== TO DO ==
Line count for "numbered": state how many lines of the listing below contain it, without anything else.

== DATA FOR THIS EXERCISE ==
╔══

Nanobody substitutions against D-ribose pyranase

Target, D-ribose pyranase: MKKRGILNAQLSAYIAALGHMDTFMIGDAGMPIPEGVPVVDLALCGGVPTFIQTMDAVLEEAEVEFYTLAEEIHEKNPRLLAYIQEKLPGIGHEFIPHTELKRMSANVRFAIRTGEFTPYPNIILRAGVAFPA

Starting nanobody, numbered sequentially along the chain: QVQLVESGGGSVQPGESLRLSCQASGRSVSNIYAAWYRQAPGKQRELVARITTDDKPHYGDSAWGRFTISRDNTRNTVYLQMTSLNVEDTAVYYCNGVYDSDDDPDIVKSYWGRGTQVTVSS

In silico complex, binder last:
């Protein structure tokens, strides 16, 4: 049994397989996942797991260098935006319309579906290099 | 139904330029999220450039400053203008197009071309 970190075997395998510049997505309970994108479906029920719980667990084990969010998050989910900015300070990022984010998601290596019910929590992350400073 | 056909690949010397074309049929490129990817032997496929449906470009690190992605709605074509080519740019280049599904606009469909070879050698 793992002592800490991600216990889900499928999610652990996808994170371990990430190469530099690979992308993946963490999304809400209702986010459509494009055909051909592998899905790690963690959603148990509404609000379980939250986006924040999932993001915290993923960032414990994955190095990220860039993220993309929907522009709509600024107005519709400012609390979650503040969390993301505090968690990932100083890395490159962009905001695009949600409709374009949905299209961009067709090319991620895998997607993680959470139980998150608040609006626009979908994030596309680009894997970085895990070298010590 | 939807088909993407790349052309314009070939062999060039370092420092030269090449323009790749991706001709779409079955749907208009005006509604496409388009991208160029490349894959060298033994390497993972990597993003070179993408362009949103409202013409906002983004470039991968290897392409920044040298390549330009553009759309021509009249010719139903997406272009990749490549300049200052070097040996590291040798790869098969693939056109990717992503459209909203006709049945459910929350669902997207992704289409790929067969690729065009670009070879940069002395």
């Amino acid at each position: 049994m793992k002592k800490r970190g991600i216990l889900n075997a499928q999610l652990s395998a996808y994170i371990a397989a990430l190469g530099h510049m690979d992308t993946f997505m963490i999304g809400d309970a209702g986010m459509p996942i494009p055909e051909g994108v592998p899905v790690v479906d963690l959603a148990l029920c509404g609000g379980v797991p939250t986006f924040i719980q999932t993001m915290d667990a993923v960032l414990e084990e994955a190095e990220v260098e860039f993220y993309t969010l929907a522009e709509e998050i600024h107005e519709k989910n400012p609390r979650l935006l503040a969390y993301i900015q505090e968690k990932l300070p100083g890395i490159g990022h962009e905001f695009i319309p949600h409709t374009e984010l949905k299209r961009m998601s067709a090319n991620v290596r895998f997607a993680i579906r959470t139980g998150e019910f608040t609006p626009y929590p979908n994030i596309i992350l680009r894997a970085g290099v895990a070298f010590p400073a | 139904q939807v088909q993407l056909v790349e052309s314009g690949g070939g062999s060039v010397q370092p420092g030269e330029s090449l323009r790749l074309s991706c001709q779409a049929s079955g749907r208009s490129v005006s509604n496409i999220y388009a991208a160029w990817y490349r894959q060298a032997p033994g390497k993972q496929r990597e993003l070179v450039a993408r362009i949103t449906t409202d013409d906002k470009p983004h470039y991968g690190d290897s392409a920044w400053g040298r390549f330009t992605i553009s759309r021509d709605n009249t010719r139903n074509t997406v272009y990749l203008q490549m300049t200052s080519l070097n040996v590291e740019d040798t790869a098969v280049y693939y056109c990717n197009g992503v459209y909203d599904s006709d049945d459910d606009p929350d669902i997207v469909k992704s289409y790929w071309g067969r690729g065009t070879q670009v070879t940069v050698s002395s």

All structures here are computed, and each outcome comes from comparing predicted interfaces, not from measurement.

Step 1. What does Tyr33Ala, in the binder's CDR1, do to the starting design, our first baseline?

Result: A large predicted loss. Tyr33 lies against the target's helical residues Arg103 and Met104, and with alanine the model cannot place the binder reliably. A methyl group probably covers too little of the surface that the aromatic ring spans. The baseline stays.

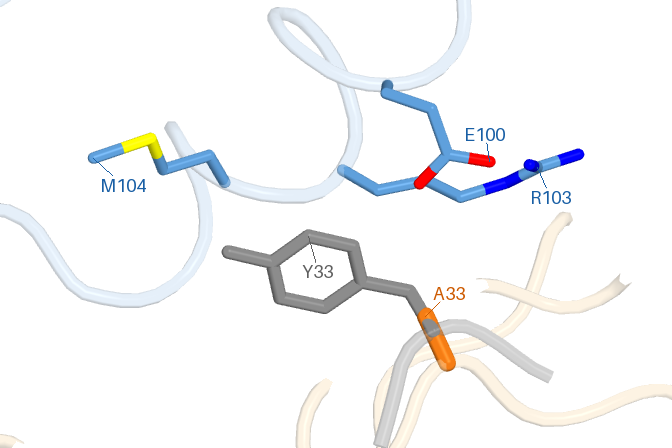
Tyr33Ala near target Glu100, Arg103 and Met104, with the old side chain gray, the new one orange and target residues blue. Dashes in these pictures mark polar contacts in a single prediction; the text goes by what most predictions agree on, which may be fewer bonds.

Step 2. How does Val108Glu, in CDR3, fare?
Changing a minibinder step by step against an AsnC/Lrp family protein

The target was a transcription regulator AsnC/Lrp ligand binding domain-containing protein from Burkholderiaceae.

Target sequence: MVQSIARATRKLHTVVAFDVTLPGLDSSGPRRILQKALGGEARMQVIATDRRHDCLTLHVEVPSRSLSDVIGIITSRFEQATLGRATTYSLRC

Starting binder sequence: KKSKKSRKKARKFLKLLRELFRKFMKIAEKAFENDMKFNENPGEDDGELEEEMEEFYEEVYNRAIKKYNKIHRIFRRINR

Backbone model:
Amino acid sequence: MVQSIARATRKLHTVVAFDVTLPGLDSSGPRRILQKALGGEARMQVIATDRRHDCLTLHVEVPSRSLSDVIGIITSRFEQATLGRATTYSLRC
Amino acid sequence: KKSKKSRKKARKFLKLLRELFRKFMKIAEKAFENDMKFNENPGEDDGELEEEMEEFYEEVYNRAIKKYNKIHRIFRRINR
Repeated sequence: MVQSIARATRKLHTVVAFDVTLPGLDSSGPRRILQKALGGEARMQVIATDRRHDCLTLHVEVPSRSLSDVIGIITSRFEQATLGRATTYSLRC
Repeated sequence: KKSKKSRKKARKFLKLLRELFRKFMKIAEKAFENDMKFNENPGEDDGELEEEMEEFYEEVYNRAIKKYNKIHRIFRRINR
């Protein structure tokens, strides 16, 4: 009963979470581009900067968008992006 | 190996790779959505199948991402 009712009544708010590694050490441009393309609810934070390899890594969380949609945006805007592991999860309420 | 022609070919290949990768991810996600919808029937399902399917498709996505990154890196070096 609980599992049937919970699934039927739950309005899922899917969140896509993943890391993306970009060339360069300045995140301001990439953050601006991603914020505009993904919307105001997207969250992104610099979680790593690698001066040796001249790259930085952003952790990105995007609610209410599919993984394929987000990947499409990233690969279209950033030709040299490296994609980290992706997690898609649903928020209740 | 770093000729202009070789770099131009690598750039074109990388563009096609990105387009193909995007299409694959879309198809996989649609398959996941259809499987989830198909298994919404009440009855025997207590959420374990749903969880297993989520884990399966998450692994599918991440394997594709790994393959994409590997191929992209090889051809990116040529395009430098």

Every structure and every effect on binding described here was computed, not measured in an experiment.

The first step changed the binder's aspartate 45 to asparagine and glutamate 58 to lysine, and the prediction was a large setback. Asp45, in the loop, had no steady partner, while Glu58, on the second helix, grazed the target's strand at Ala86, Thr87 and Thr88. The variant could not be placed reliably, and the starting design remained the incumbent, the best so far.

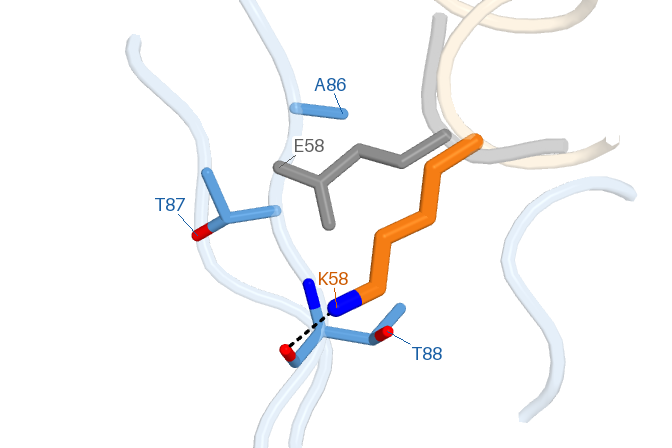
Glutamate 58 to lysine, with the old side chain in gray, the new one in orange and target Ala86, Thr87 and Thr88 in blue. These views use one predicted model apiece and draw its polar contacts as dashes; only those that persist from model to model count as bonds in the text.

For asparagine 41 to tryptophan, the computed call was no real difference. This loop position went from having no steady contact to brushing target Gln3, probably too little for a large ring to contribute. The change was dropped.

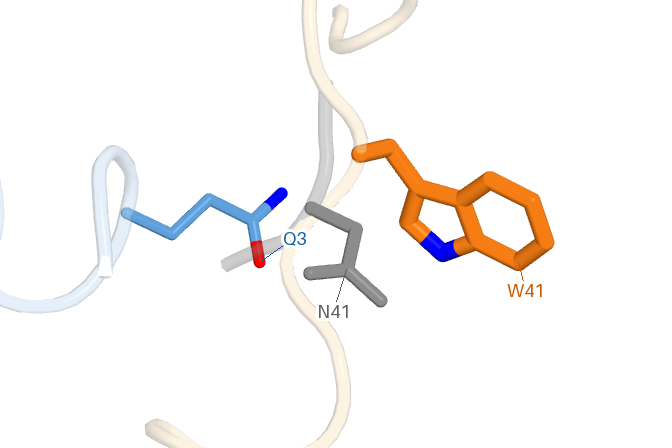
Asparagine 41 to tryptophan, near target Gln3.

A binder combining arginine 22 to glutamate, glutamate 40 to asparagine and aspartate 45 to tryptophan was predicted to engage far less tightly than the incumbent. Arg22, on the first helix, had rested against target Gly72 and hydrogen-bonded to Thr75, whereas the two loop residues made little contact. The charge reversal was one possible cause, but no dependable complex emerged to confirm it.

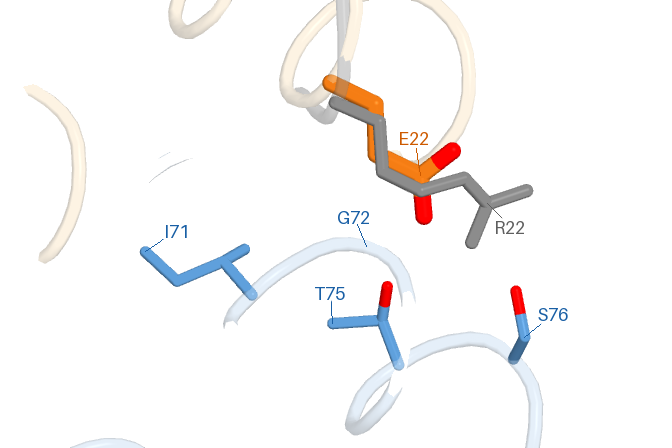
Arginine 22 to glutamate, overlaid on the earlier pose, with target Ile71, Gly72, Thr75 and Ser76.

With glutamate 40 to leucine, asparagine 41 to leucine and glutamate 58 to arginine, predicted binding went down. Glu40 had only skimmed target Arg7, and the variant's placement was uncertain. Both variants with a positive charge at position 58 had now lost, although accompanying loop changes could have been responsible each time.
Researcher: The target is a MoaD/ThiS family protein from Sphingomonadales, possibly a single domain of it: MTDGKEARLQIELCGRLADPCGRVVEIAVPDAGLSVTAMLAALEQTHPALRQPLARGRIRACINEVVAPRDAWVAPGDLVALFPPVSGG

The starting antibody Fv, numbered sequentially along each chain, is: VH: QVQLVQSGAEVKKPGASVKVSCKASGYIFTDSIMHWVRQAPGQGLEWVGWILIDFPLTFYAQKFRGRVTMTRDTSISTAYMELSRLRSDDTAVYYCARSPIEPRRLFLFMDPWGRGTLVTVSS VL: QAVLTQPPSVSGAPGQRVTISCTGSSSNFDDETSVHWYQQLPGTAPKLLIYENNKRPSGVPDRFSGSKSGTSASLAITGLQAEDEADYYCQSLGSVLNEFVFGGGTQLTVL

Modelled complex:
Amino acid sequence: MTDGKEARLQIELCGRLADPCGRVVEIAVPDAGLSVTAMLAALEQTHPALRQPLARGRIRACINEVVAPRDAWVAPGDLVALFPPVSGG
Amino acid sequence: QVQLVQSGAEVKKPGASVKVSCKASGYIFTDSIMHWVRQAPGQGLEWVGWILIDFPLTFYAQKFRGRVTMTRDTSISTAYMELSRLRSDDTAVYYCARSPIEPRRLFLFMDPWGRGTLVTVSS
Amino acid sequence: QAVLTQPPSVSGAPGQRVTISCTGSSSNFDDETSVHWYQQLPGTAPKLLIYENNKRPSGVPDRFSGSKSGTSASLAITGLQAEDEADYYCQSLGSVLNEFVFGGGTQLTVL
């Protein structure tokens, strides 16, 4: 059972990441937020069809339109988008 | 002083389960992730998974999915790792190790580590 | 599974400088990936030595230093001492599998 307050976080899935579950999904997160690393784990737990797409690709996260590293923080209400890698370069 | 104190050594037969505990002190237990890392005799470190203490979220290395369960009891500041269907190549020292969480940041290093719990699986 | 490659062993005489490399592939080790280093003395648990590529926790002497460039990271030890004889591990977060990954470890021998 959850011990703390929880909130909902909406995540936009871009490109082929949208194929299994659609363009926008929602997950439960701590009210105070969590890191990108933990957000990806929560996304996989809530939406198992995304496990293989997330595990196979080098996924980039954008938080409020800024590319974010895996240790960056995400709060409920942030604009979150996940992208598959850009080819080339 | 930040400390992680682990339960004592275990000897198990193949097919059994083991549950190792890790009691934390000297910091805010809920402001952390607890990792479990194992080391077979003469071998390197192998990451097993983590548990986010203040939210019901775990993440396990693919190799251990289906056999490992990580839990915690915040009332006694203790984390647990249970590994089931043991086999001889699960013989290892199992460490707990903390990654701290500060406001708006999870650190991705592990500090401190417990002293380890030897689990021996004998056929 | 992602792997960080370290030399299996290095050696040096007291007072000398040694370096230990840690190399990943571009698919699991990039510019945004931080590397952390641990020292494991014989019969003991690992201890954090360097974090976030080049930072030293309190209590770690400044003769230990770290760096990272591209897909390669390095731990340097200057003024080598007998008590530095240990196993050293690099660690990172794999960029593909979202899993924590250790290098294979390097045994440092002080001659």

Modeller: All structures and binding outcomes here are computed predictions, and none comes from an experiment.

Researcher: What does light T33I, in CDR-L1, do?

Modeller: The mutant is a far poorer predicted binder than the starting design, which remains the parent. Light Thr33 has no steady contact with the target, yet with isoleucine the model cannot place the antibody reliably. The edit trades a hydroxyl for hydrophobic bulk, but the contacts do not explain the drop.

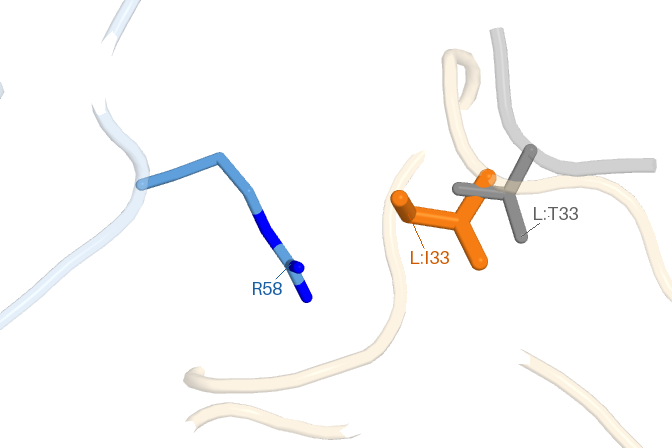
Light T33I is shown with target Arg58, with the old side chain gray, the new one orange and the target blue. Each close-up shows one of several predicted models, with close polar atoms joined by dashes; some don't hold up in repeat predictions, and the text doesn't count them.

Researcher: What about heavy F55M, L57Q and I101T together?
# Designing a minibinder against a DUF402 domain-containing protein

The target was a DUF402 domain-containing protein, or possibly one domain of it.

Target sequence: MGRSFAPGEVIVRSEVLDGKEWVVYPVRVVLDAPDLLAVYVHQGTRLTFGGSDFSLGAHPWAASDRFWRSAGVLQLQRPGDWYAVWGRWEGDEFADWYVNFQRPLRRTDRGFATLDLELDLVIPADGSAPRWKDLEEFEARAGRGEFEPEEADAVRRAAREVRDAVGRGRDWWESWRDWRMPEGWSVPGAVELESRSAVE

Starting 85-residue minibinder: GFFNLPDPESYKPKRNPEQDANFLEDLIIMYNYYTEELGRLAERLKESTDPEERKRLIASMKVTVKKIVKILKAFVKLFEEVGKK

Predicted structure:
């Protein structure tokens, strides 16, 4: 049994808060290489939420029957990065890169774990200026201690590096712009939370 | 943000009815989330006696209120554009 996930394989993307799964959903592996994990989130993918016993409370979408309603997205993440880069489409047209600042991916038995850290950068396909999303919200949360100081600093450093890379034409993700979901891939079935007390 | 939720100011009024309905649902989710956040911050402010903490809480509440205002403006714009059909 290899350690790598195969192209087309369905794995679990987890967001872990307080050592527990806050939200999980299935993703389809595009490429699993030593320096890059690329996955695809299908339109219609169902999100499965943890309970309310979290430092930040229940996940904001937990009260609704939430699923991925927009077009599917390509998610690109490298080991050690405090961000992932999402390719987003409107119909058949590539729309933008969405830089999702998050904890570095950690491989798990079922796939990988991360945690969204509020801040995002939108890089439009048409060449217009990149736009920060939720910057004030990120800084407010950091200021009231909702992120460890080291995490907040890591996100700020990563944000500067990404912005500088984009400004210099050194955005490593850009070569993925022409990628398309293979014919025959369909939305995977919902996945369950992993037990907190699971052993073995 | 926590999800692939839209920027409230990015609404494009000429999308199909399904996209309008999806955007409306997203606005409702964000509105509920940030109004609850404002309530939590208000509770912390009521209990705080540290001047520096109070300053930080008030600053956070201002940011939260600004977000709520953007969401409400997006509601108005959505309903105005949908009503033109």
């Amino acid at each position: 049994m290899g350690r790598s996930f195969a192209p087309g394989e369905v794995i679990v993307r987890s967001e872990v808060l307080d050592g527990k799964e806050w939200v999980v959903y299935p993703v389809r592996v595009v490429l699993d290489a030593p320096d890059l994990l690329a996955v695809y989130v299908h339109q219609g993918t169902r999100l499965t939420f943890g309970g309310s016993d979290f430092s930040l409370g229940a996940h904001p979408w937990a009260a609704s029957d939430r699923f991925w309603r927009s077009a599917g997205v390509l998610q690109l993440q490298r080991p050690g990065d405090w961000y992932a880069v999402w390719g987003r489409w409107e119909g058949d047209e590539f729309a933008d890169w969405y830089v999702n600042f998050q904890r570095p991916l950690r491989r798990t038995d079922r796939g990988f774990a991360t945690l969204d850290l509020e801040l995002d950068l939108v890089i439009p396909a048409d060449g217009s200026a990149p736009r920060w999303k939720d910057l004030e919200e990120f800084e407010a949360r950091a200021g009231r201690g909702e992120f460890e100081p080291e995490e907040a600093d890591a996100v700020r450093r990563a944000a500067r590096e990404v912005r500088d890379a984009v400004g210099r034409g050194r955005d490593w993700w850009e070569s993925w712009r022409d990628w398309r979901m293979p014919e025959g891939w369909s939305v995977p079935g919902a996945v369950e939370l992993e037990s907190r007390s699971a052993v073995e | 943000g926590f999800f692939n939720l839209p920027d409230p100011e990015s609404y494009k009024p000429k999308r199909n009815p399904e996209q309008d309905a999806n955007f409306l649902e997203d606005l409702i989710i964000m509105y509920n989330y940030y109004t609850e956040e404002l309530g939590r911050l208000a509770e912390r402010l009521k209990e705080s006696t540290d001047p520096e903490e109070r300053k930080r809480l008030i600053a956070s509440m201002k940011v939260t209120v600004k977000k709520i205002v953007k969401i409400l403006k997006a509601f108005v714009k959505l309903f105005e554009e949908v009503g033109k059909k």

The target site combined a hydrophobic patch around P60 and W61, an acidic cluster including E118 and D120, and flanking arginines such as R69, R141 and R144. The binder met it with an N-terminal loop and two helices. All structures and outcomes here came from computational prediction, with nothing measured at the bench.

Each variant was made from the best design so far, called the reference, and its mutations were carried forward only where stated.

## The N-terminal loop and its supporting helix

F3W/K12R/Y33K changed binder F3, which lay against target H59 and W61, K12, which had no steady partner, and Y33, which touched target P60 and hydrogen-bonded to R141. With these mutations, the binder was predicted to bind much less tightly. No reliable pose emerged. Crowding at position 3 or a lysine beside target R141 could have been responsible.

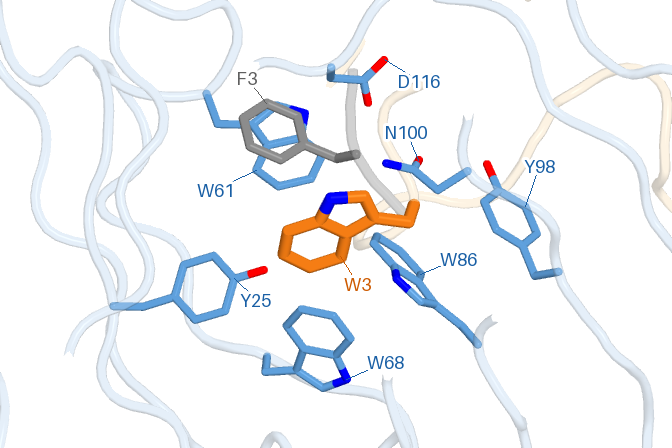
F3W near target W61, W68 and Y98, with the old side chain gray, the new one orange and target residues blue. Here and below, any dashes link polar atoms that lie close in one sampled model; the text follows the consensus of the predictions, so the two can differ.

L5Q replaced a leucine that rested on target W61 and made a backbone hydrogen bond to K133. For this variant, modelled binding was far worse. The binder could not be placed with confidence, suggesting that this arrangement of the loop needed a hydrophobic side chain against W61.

╚══

== YOUR SOLUTION ==
2